Pengaruh Budaya pada Komunikasi
Menurut
Dayakisni dan Yuniardi (2004:238) “komunikasi adalah proses menyampaikan pesan
atau makna dari pengirim kepada penerima”. Setiap budaya akan memiliki
aturan-aturan bagaimana cara anggota-anggotanya untuk melakukan komunikasi baik
secara verbal maupun non verbal.
a) Gaya
komunikasi verbal secara lintas budaya
Hall (dalam Dayakisni dan Yuniardi,
2004:238) mengemukakan bahwa “context
memainkan peranan kunci dalam menjelaskan beberapa perbedaan komunikasi”. Context adalah informasi yang
mengelilingi suatu komunikasi dan membantu penyampaian pesan. Berdasarkan hal
itu, Hall menyatakan bahwa penggunaan bahasa dalam budaya-budaya yang berbeda
dapat diklasifikasikan sebagai high
context atau low context.

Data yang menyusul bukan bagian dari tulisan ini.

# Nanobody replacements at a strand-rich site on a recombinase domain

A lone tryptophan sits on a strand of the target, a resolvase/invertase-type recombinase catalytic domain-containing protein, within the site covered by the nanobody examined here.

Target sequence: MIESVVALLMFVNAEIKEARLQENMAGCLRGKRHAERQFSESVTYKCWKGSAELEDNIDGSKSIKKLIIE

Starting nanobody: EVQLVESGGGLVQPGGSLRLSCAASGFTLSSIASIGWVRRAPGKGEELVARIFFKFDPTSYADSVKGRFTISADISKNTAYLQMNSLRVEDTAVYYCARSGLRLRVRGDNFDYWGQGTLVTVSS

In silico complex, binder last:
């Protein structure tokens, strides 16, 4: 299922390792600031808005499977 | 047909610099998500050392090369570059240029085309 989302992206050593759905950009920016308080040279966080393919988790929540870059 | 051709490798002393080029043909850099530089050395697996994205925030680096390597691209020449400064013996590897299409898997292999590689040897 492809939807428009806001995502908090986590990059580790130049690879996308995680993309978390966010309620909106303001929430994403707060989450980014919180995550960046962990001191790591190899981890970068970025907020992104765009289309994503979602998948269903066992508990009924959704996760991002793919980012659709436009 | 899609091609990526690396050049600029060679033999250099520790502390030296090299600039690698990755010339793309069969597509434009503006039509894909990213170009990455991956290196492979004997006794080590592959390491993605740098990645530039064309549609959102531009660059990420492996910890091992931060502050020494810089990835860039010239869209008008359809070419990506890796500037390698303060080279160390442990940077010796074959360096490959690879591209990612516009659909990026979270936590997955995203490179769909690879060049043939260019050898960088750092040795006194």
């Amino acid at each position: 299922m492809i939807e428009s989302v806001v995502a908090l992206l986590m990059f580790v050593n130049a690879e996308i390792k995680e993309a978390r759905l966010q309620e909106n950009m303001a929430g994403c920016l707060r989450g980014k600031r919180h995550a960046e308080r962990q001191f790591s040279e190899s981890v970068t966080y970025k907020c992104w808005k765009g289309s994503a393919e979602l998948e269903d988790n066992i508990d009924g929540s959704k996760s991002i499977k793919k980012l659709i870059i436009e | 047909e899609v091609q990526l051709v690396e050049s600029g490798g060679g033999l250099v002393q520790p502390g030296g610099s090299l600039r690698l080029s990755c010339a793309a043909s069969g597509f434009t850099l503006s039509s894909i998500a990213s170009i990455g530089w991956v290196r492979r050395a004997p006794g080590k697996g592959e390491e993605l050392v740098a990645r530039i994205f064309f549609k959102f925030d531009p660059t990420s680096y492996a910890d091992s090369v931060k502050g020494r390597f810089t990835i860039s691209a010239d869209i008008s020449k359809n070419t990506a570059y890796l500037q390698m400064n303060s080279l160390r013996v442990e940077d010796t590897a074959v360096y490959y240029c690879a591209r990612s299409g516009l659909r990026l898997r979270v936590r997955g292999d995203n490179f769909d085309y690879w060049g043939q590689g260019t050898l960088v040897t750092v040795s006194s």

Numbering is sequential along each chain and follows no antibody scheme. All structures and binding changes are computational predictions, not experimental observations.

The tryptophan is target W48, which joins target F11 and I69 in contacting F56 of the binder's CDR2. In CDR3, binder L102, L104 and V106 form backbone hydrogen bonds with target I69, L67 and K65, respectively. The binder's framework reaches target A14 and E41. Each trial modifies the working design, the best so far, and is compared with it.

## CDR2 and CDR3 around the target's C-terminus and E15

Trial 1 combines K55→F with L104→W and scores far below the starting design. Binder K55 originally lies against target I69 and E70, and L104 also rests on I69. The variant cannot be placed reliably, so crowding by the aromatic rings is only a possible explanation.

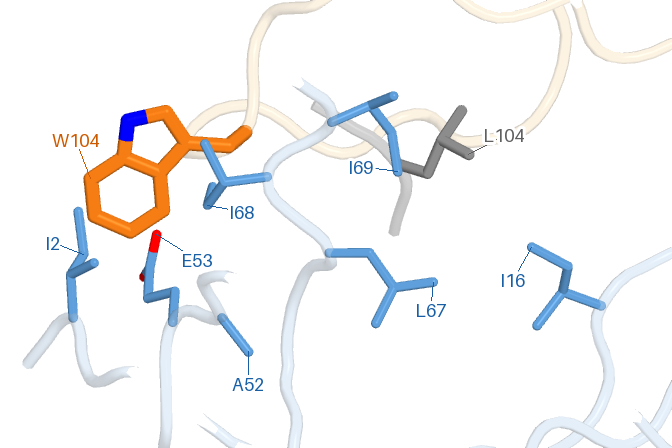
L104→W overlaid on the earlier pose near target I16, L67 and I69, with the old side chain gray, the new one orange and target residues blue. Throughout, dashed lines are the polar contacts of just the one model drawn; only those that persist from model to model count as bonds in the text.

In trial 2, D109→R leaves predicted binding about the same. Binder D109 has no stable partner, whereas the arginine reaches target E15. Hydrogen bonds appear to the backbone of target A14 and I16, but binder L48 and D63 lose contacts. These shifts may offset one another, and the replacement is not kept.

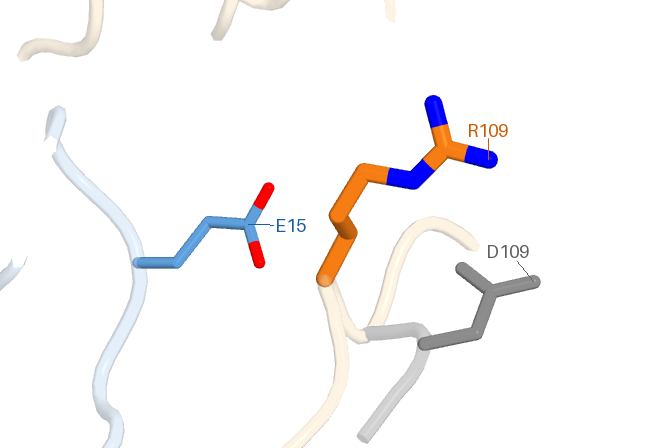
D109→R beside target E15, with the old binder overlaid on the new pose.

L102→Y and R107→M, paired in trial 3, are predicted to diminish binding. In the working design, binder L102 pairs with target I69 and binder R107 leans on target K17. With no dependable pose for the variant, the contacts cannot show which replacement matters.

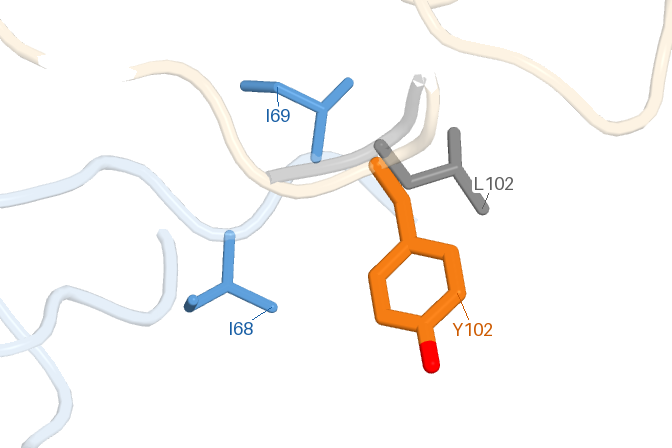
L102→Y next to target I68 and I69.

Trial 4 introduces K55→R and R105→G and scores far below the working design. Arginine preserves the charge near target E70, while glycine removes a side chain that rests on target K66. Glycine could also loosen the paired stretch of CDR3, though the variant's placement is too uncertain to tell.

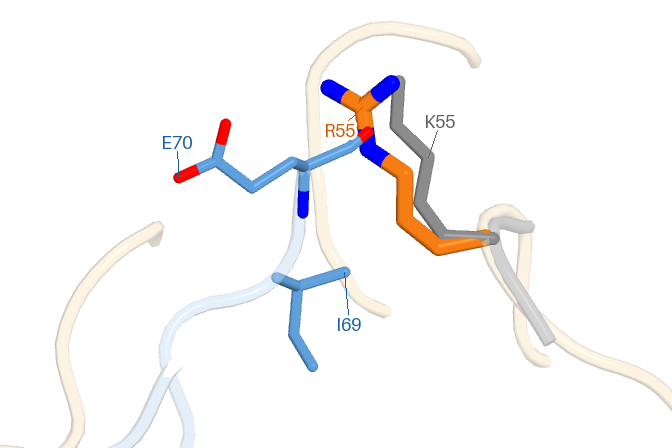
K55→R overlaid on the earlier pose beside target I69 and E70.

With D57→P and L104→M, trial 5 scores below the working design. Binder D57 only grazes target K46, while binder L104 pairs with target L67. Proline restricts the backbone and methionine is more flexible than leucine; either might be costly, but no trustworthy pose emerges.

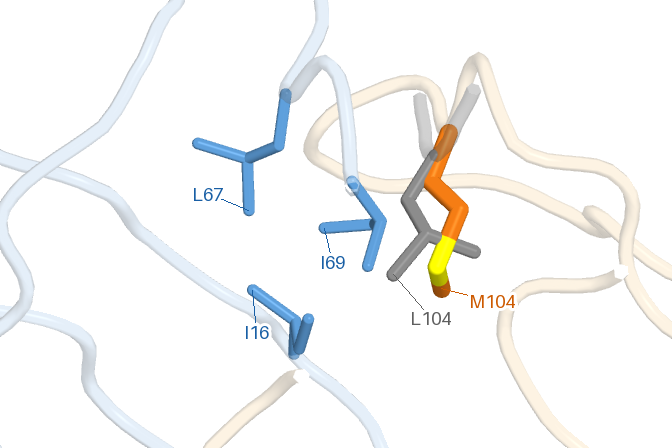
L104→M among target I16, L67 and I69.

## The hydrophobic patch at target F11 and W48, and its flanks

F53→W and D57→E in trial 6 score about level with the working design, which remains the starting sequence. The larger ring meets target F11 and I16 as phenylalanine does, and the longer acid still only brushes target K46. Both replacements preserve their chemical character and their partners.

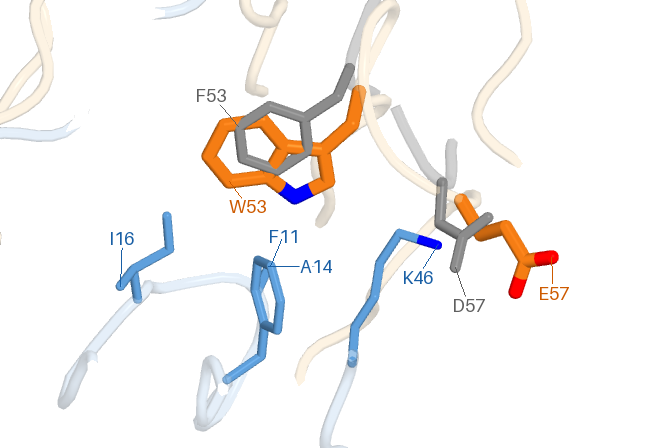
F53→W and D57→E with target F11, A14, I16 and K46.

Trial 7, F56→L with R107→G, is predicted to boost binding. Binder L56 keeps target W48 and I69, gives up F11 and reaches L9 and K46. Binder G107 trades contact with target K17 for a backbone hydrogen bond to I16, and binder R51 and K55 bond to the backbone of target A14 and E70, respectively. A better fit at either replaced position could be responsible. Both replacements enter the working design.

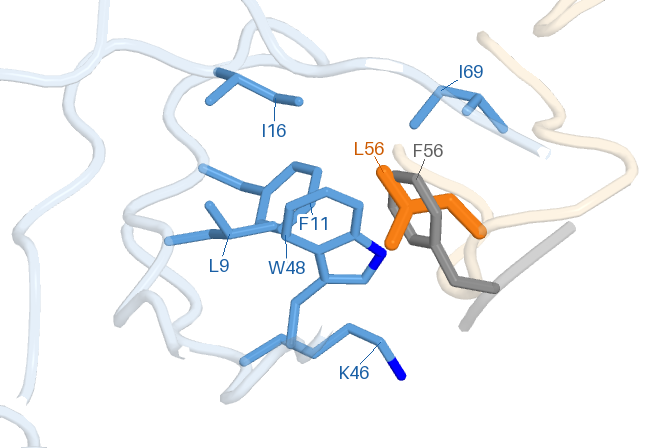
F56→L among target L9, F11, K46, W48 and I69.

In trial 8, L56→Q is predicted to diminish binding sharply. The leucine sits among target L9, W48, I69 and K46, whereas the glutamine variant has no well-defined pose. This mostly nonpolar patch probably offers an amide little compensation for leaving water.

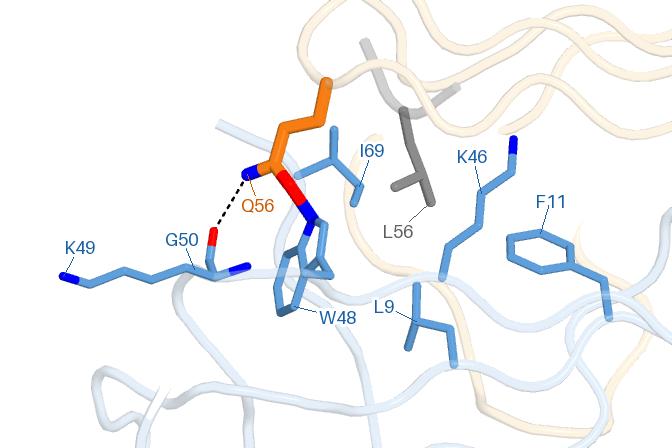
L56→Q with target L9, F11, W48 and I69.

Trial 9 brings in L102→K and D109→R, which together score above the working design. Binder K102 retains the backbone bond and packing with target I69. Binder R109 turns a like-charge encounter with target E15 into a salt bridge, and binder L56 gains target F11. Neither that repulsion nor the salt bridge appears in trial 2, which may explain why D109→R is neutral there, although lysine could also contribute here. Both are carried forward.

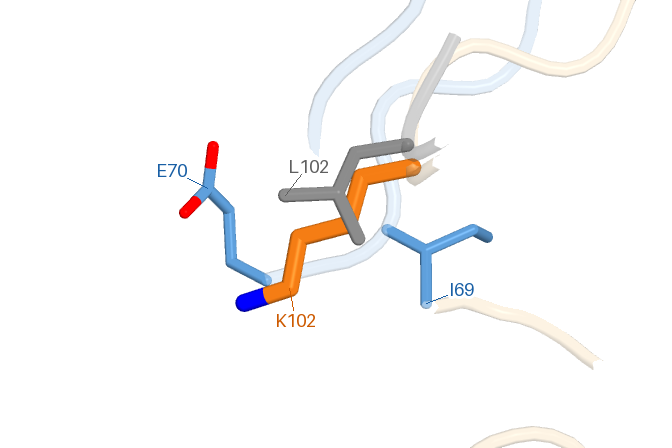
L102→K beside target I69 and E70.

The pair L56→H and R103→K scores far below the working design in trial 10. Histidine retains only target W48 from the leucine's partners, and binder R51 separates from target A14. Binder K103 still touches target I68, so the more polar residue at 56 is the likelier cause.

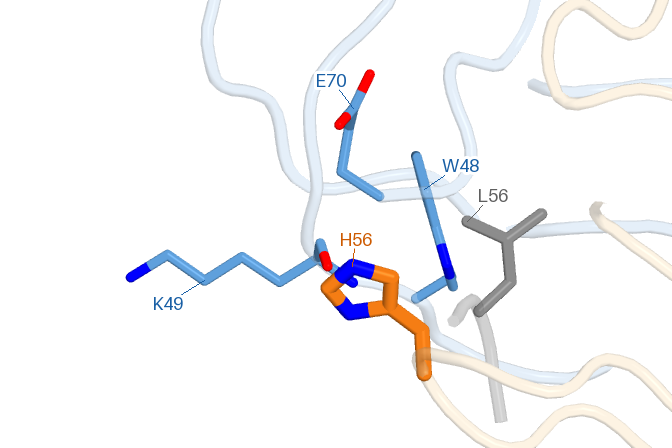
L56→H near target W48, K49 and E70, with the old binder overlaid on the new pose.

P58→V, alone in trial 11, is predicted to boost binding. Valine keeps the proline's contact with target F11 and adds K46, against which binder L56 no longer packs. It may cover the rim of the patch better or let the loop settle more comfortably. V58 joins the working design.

Pada
budaya low context pembicaraan yang
terjadi bersifat eksplisit dan pesan-pesan yang disampaikan sebagian besar
diwakili oleh kata-kata yang diucapkan. Sebaliknya dalam budaya high context pesan disampaikan secara implisit dan
kata-kata yang diucapkan hanya mewakili sebagian kecil dari pesan tersebut.
b) Budaya
dan komunikasi non verbal
Menurut Dayakisni dan Yuniardi
(2004:244) “komunikasi non verbal adalah transfer makna melalui alat-alat
seperti bahasa tubuh dan penggunaan ruang fisik”. Dengan demikian ekspresi
wajah, gerakan tubuh, sikap badan, kontak mata, dan suara bahkan pengunaan
ruang dan jarak interpersonal, penggunaan waktu, tipe pakaian yang dipakai, dan
desain arsitektur yang kita gunakan adalah perilaku-perilaku yang termasuk
dalam perilaku non verbal. Menurut Ekman dan Friesen (dalam Dayakisni dan
Yuniardi, 2004:245) perilaku-perilaku non verbal dapat diklasifikasikan menjadi
5 kategori, yaitu:
1)
Illustrator, yaitu perilaku nonverbal yang
digunakan untuk memperjelas aspek dari kata-kata yang kita ucapkan.
2)
Adaptors/manipulators, adalah perilaku non verbal yang
kita kelola untuk membantu tubuh kita beradaptasi terhadap lingkungan disekitar
kita.
3)
Emblems, adalah perilaku nonverbal yang
menyampaikan suatu pesan melalui diri mereka sendiri.
4)
Emotions, adalah pesan yang disampaikan
melalui perilaku nonverbal.
5)
Regulators, adalah perilaku non verbal
yang kita kelola untuk mengatur arus bicara selama percakapan.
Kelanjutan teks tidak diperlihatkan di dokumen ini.